Europe which has a non-gun oriented culture, has a reputation for tolerating nudity but not violence. Hence, the export of European art films that in the U.S. often were stamped as obscene. Further, certain European over-the-air television occasionally contain nudity; however, the use would be essential to the drama or in “non-sexual” (i.e. a stripping game show).

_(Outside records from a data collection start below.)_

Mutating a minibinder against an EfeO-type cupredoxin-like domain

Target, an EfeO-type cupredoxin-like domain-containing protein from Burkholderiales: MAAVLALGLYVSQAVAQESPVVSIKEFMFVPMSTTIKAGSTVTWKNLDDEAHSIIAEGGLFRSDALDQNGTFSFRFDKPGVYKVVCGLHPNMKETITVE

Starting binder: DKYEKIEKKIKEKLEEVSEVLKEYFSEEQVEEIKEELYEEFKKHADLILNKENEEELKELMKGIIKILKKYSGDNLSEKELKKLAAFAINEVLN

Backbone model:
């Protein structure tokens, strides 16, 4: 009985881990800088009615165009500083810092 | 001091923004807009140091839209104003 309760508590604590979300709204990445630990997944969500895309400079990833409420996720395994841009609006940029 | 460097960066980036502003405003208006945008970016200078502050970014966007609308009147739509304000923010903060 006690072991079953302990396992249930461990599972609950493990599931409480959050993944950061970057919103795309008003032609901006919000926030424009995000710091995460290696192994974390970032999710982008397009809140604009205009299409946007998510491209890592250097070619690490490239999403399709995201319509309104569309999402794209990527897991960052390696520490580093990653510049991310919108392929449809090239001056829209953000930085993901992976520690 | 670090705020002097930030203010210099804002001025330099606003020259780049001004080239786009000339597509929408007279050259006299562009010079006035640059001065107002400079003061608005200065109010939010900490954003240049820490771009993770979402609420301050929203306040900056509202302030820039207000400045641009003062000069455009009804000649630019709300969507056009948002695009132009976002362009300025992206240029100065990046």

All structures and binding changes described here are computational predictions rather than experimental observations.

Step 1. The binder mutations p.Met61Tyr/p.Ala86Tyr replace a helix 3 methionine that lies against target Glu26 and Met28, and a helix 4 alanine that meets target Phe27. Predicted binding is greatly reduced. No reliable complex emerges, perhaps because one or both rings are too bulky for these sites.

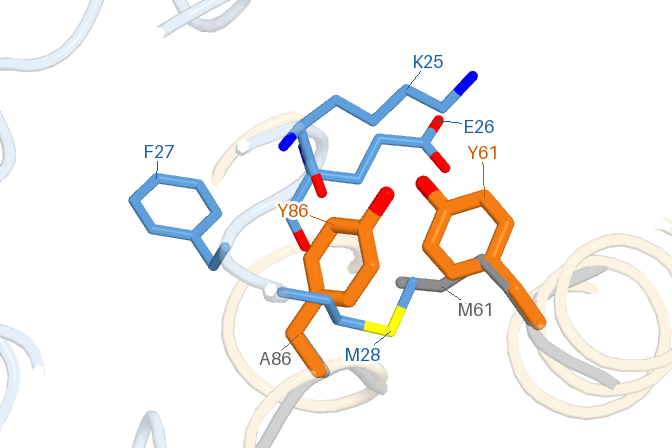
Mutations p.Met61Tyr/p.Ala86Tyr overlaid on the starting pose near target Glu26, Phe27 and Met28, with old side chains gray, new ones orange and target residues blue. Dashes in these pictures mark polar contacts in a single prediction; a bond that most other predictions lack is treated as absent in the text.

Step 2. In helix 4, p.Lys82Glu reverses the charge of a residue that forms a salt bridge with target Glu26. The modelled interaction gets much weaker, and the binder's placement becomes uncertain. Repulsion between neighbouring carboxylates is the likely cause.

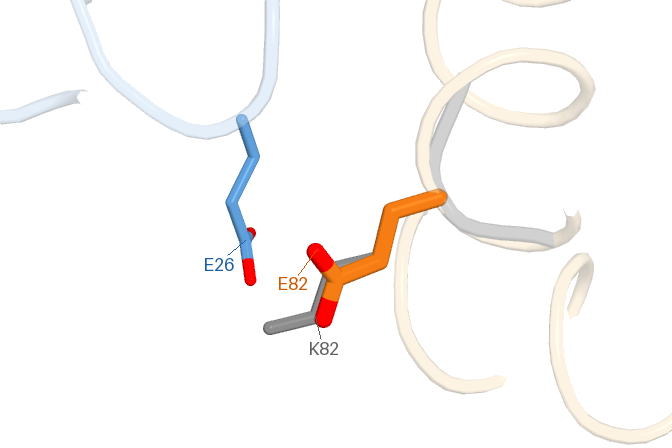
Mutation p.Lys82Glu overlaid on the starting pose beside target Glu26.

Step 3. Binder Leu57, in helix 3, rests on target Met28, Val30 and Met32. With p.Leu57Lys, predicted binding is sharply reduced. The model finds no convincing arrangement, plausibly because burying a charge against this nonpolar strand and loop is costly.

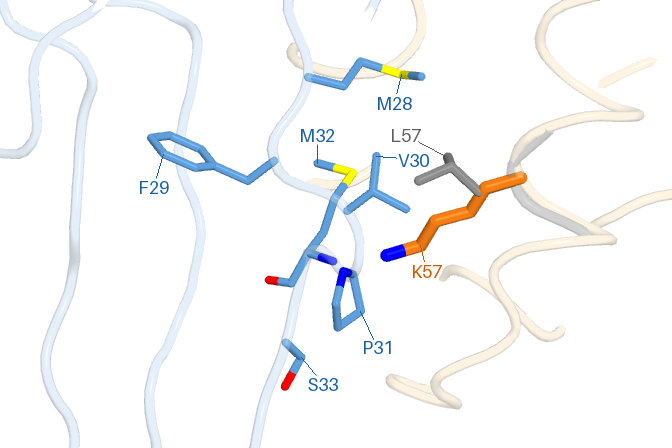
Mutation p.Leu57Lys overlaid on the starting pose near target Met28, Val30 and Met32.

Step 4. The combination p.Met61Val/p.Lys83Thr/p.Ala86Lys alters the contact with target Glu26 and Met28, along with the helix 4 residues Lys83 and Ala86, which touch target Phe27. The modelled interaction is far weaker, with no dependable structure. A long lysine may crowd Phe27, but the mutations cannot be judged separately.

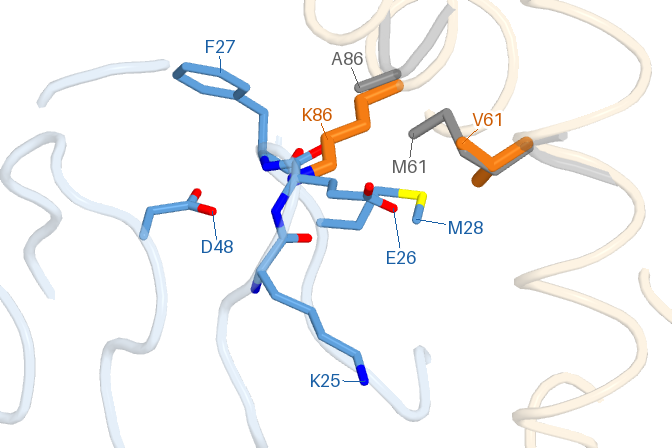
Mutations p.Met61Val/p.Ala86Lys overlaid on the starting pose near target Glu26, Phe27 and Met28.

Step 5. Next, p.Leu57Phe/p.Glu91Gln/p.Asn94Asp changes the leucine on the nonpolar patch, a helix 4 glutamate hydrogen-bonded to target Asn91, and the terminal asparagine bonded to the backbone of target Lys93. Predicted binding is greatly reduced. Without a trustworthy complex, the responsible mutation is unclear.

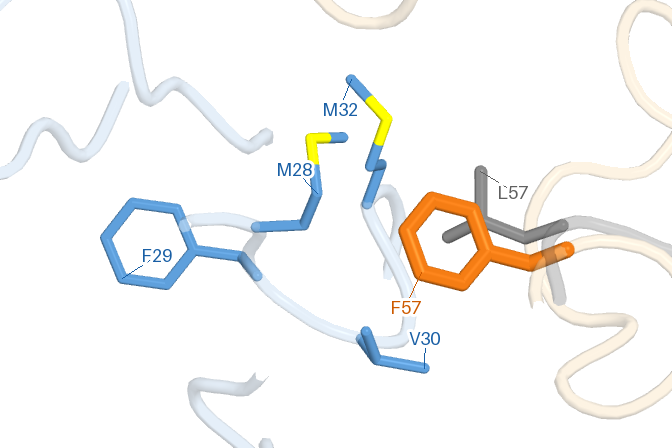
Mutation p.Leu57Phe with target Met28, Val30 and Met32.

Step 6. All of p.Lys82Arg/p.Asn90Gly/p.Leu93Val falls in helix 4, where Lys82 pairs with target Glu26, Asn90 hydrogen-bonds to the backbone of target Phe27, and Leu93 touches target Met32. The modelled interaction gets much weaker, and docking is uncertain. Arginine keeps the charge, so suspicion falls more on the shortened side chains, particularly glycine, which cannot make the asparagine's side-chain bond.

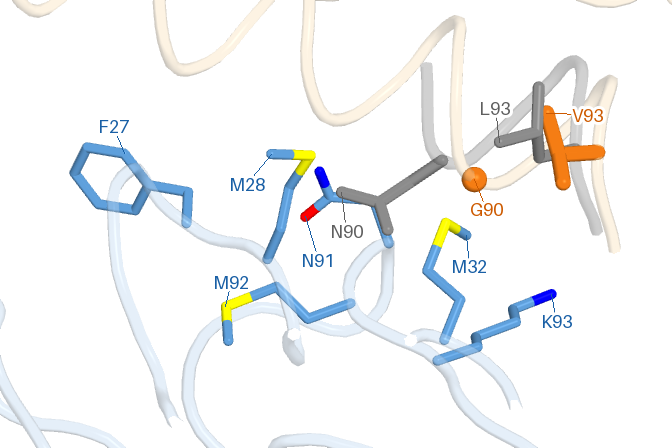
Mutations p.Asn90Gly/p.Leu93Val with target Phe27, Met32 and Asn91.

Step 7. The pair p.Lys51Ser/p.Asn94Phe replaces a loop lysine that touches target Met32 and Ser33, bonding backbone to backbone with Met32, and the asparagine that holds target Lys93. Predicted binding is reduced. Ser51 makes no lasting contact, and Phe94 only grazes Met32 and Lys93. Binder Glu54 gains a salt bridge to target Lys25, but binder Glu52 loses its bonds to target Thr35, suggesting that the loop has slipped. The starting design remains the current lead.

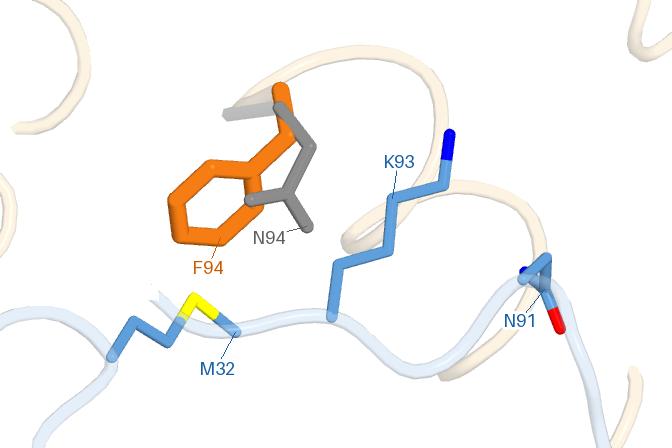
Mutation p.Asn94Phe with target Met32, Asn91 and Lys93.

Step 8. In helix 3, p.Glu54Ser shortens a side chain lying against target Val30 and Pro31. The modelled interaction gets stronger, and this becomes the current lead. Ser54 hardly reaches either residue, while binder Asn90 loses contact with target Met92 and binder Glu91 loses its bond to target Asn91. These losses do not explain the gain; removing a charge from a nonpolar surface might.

Film distributors and theater owners in the United States adopted in 1968 a rating system devised by the Motion Picture Association of America that determined a film’s suitability for younger viewers. Initially, there were four categories, G (General Audiences), M ( Mature Audiences) , R (Under 17 requires a parent or adult permission/accompany them); and X, no one under 18 admitted. When violence occasionally tipped the edge to an “X” rating (Stanley Kubrick’s “Clockwork Orange) for a mixture of sex and violence, pressure began to “edit” the film to achieve an “R” rating, as the “X” category became synonymous for a “porno” flick. Eventually, the unrated, adult movie houses called their films “XXX.”
Initially, the R rating applied to 16 and under. In 1972, the “M” rating became “PG,” as parents found it confusing to distinguish the contents of “M” and “R.” The PG meant some material may not be suitable for pre-teenagers. Stephen Spielberg’s “Indiana Jones and the Temple of Doom,” “Poltergeist,” and “Gremlins” had attracted complaints from some parents as to their suitability for some young people under 13. Spielberg suggested the addition of PG-13 which was adapted in November 1984. “The Woman in Red” , “Red Dawn,” and “Dreamscape” were among the first films rated PG-13. The “X” became “NC-17” ( no children admitted under 17) in September 1990.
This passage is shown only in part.